Exercise directions: Reproduce the opening lines of the records exactly, please, stopping after the line that contains "Co-folded model of".

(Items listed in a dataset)
* * * *
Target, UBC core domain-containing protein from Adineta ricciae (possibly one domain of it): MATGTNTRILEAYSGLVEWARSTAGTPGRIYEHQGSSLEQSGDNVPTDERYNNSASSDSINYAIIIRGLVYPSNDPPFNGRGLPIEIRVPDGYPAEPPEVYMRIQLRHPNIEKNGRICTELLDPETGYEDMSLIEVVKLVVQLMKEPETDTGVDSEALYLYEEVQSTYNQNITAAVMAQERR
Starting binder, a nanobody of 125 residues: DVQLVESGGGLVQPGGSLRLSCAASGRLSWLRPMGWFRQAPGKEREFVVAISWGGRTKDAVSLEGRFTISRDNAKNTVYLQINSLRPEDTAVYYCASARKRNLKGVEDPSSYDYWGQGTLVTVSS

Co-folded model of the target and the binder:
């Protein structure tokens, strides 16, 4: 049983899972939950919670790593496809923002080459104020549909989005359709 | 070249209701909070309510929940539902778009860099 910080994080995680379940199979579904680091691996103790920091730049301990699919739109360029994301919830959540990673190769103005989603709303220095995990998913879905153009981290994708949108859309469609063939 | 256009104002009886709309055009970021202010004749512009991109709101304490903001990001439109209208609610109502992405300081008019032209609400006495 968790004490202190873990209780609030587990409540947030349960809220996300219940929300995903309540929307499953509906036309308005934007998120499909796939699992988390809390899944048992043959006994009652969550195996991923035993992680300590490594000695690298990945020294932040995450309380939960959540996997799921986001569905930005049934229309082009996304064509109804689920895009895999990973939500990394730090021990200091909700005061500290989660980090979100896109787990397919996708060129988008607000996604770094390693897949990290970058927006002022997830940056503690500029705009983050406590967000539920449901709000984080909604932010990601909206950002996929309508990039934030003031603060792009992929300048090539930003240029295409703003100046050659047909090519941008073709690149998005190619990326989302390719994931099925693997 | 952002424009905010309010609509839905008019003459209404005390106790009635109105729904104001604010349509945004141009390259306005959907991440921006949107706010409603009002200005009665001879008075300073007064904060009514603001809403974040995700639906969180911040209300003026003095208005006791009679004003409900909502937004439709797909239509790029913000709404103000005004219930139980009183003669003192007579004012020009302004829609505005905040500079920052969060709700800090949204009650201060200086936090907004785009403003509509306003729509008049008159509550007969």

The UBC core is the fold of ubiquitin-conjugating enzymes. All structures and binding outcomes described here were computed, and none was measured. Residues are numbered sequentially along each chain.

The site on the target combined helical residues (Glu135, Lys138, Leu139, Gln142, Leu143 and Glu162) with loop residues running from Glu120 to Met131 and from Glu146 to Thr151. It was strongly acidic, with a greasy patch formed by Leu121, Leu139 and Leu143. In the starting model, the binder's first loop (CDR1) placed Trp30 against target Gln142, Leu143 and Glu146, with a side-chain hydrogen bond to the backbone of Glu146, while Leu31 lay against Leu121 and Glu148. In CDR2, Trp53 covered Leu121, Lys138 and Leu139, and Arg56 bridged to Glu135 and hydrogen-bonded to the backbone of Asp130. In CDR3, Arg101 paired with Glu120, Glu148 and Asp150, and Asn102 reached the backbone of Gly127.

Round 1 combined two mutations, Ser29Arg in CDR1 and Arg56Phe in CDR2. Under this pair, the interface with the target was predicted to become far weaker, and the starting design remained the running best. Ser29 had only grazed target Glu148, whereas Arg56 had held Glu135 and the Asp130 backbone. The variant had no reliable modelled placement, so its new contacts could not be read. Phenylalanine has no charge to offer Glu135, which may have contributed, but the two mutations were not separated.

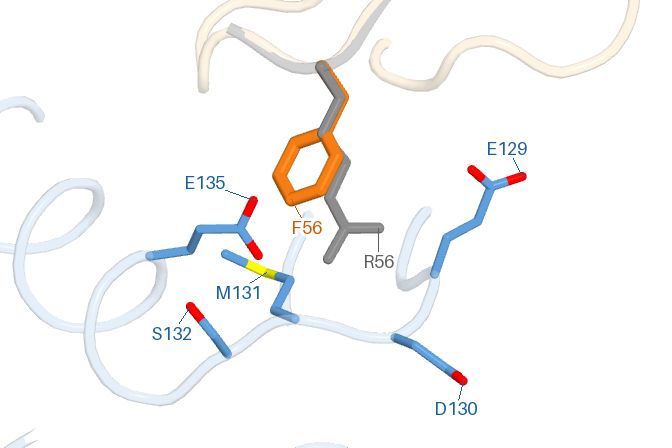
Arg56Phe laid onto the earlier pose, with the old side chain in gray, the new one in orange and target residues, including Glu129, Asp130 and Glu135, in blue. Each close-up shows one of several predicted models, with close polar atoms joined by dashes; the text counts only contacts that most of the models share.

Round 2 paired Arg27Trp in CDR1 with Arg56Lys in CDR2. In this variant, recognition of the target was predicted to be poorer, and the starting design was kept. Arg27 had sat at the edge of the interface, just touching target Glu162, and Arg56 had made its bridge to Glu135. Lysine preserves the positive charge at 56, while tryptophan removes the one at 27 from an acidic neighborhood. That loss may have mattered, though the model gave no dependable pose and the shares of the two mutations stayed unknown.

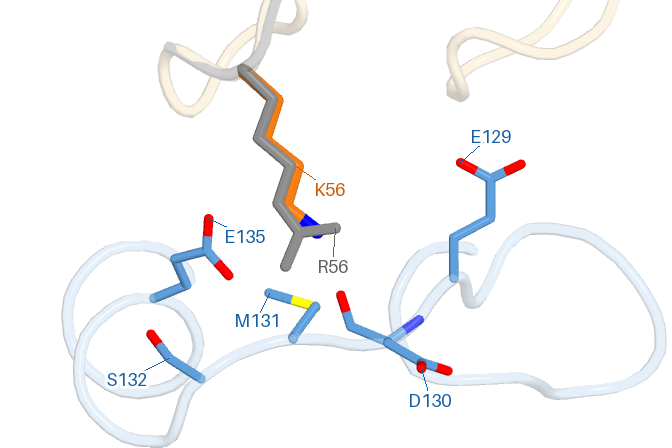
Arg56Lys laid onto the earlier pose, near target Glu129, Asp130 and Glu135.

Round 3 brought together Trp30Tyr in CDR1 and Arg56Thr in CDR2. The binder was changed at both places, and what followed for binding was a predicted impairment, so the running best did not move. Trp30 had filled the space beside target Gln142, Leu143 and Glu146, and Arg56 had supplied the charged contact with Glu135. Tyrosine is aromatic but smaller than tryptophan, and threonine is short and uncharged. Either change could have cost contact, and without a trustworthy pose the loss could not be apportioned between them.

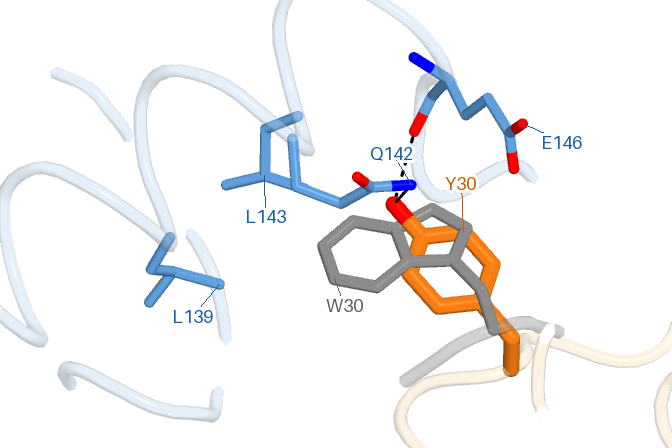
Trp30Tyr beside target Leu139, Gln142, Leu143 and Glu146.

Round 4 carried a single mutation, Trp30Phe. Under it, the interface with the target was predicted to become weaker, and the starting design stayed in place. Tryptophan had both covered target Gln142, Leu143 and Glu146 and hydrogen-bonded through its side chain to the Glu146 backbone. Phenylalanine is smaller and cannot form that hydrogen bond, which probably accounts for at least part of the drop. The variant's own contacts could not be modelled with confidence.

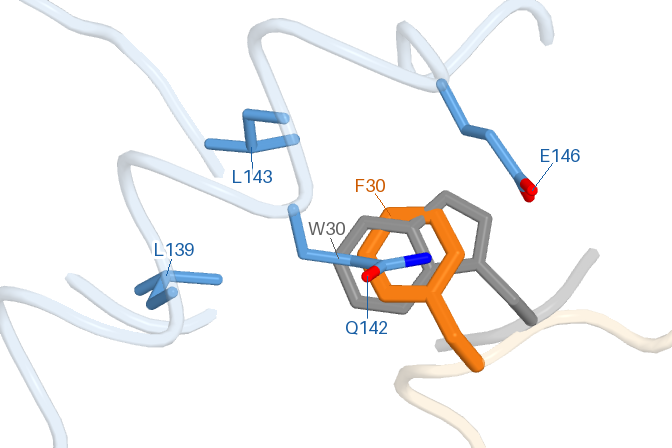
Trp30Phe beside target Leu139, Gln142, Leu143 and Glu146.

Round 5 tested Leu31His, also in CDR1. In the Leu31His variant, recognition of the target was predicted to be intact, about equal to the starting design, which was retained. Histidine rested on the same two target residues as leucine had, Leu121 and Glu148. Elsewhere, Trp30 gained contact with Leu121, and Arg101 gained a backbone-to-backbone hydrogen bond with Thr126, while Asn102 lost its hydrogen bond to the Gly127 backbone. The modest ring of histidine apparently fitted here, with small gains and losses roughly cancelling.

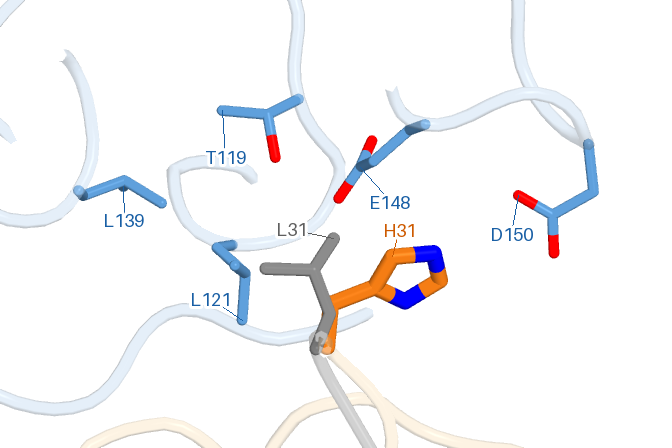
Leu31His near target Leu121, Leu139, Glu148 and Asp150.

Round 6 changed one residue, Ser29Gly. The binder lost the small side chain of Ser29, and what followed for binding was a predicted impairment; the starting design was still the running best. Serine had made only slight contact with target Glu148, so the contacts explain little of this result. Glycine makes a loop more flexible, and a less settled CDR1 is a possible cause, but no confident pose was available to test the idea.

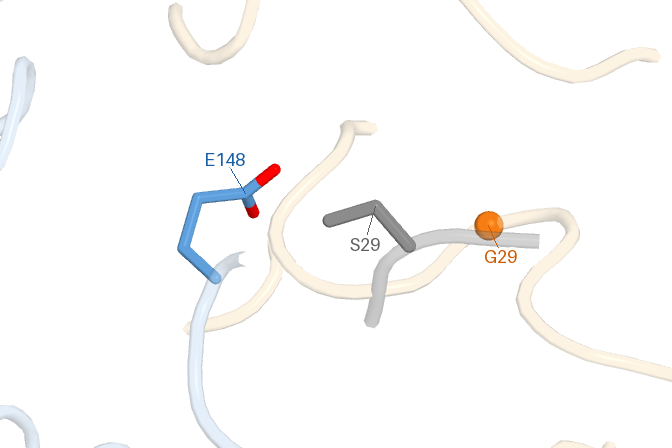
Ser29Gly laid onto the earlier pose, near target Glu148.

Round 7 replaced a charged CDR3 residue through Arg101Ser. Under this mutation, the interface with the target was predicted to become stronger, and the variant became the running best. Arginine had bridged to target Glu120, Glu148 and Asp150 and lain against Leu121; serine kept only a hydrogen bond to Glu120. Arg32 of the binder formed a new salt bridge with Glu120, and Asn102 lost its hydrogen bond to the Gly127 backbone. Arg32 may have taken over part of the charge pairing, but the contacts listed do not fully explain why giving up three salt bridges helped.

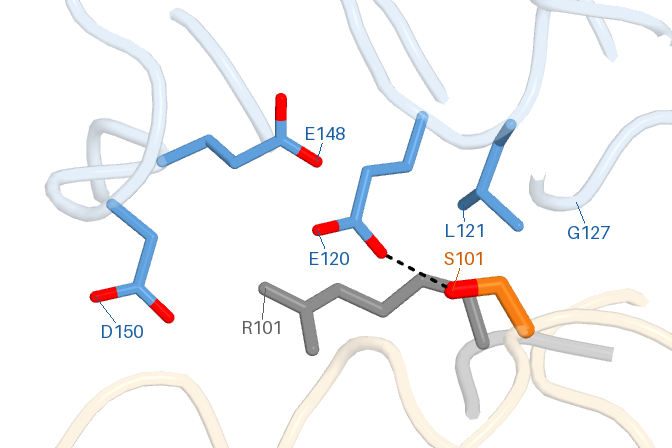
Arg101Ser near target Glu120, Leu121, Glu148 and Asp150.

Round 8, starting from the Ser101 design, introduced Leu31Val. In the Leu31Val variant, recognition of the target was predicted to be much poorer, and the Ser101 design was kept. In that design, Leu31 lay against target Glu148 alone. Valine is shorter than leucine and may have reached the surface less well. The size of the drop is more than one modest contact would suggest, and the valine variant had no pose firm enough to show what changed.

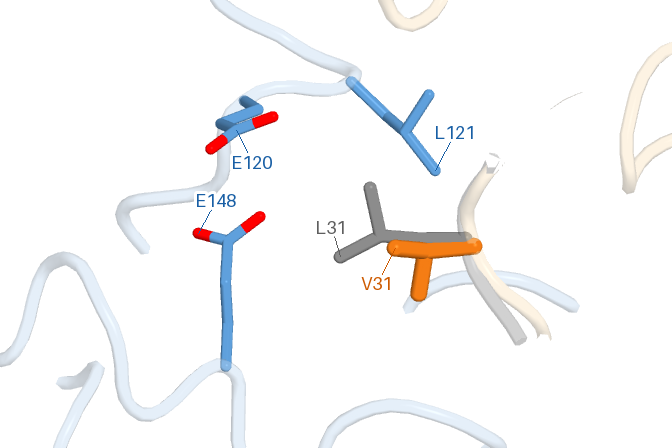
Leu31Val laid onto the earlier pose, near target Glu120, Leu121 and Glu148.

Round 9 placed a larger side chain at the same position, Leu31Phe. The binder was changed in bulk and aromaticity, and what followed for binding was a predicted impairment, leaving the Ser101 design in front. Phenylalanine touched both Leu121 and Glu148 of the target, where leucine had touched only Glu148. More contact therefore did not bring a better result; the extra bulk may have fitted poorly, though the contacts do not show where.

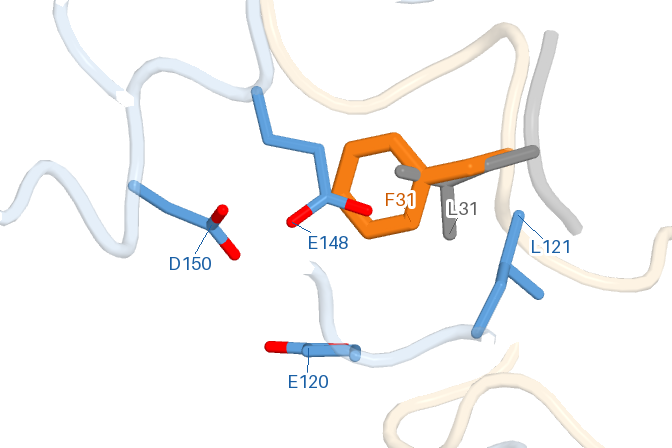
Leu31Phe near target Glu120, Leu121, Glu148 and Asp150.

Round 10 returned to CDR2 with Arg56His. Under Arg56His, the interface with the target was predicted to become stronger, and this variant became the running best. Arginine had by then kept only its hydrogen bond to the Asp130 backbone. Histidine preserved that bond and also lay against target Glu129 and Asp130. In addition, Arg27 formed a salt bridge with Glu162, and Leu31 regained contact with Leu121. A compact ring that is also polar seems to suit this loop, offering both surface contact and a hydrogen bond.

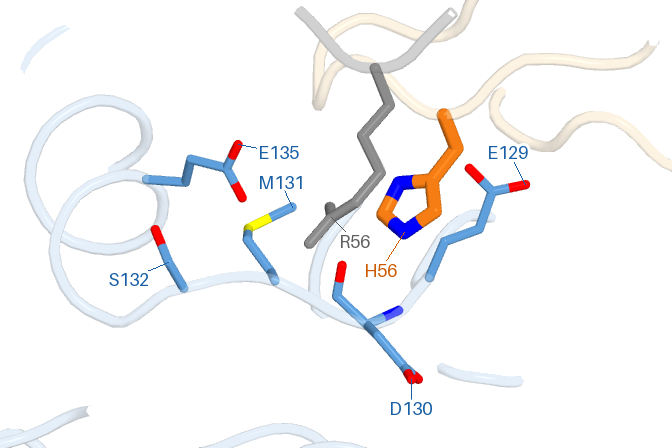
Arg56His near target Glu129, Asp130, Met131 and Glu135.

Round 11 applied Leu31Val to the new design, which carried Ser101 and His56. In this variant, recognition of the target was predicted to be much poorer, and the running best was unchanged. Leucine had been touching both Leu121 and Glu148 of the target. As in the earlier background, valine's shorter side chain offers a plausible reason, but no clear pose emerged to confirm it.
* * * *
Finished exercise:
Target, UBC core domain-containing protein from Adineta ricciae (possibly one domain of it): MATGTNTRILEAYSGLVEWARSTAGTPGRIYEHQGSSLEQSGDNVPTDERYNNSASSDSINYAIIIRGLVYPSNDPPFNGRGLPIEIRVPDGYPAEPPEVYMRIQLRHPNIEKNGRICTELLDPETGYEDMSLIEVVKLVVQLMKEPETDTGVDSEALYLYEEVQSTYNQNITAAVMAQERR
Starting binder, a nanobody of 125 residues: DVQLVESGGGLVQPGGSLRLSCAASGRLSWLRPMGWFRQAPGKEREFVVAISWGGRTKDAVSLEGRFTISRDNAKNTVYLQINSLRPEDTAVYYCASARKRNLKGVEDPSSYDYWGQGTLVTVSS

Co-folded model of the target and the binder:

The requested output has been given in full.